Task instructions: Check the records below line by line, and report how many lines include the string "that". No other words are needed.

Top of Provided entries

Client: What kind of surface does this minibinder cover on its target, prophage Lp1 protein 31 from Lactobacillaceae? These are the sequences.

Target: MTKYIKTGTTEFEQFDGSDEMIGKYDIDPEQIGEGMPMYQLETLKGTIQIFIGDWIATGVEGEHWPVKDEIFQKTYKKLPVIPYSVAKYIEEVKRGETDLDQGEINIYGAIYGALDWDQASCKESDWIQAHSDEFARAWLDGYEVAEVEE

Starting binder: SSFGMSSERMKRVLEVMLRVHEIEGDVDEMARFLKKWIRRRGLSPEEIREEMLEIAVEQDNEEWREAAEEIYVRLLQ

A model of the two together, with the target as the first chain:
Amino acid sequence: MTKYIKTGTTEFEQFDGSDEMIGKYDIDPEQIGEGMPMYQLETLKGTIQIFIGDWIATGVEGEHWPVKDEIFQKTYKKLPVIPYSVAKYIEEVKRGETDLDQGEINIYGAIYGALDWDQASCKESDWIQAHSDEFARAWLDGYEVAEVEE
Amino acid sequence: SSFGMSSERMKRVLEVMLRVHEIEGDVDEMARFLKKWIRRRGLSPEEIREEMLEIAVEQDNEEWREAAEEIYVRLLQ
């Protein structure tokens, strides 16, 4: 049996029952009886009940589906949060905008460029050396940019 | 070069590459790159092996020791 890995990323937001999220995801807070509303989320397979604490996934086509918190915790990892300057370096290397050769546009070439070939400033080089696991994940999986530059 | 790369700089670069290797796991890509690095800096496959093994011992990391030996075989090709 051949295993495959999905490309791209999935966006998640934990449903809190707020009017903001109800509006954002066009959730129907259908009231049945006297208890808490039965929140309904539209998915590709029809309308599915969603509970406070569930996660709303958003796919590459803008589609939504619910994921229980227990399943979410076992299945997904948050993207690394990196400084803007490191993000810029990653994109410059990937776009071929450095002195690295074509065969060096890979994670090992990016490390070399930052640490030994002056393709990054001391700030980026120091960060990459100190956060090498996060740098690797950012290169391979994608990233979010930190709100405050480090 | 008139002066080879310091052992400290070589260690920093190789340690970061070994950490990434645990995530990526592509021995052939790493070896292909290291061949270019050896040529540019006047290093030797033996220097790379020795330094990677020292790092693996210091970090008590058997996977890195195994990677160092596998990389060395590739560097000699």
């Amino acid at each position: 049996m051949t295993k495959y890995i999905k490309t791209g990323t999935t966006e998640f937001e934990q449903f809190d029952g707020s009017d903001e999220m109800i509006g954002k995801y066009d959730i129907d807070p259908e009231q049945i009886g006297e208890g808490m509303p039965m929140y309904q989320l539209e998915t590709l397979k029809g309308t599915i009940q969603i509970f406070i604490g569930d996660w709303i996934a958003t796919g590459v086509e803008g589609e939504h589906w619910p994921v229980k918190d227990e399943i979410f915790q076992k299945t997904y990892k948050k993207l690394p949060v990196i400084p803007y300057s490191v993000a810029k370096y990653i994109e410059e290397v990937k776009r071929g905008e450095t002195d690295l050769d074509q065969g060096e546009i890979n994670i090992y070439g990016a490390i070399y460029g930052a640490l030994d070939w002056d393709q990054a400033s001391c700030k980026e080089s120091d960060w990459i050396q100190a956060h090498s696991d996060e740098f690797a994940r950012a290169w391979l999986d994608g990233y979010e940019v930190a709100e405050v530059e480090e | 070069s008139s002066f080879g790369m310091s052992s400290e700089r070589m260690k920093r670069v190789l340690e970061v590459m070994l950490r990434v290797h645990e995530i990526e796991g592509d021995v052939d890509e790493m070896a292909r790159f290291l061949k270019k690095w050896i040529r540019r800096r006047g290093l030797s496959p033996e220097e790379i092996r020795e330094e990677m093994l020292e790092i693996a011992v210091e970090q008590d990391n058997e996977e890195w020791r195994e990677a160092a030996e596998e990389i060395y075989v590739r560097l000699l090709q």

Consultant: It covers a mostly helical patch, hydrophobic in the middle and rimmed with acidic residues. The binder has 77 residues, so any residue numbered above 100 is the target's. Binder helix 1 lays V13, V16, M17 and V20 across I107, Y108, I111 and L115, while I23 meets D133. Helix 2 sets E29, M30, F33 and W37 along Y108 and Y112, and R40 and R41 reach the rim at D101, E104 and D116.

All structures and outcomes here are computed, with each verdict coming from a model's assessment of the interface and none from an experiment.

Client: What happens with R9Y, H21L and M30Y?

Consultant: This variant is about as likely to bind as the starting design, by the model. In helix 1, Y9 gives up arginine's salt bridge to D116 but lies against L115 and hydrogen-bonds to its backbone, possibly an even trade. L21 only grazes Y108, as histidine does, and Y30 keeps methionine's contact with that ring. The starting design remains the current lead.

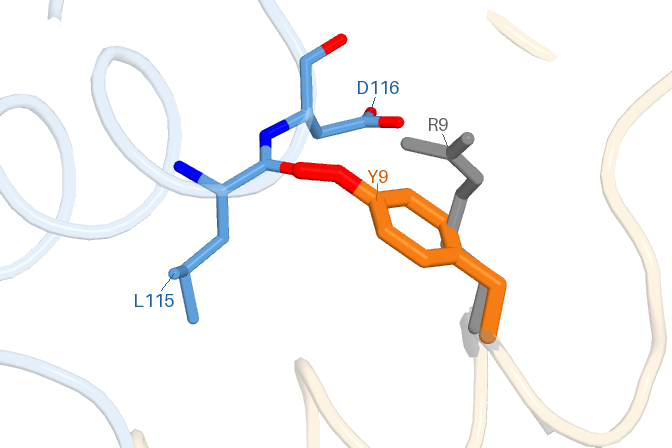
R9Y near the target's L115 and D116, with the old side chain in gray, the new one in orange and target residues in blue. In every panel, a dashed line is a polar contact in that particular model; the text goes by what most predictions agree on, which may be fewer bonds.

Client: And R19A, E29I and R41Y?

Bottom of Provided entries

Task result: 2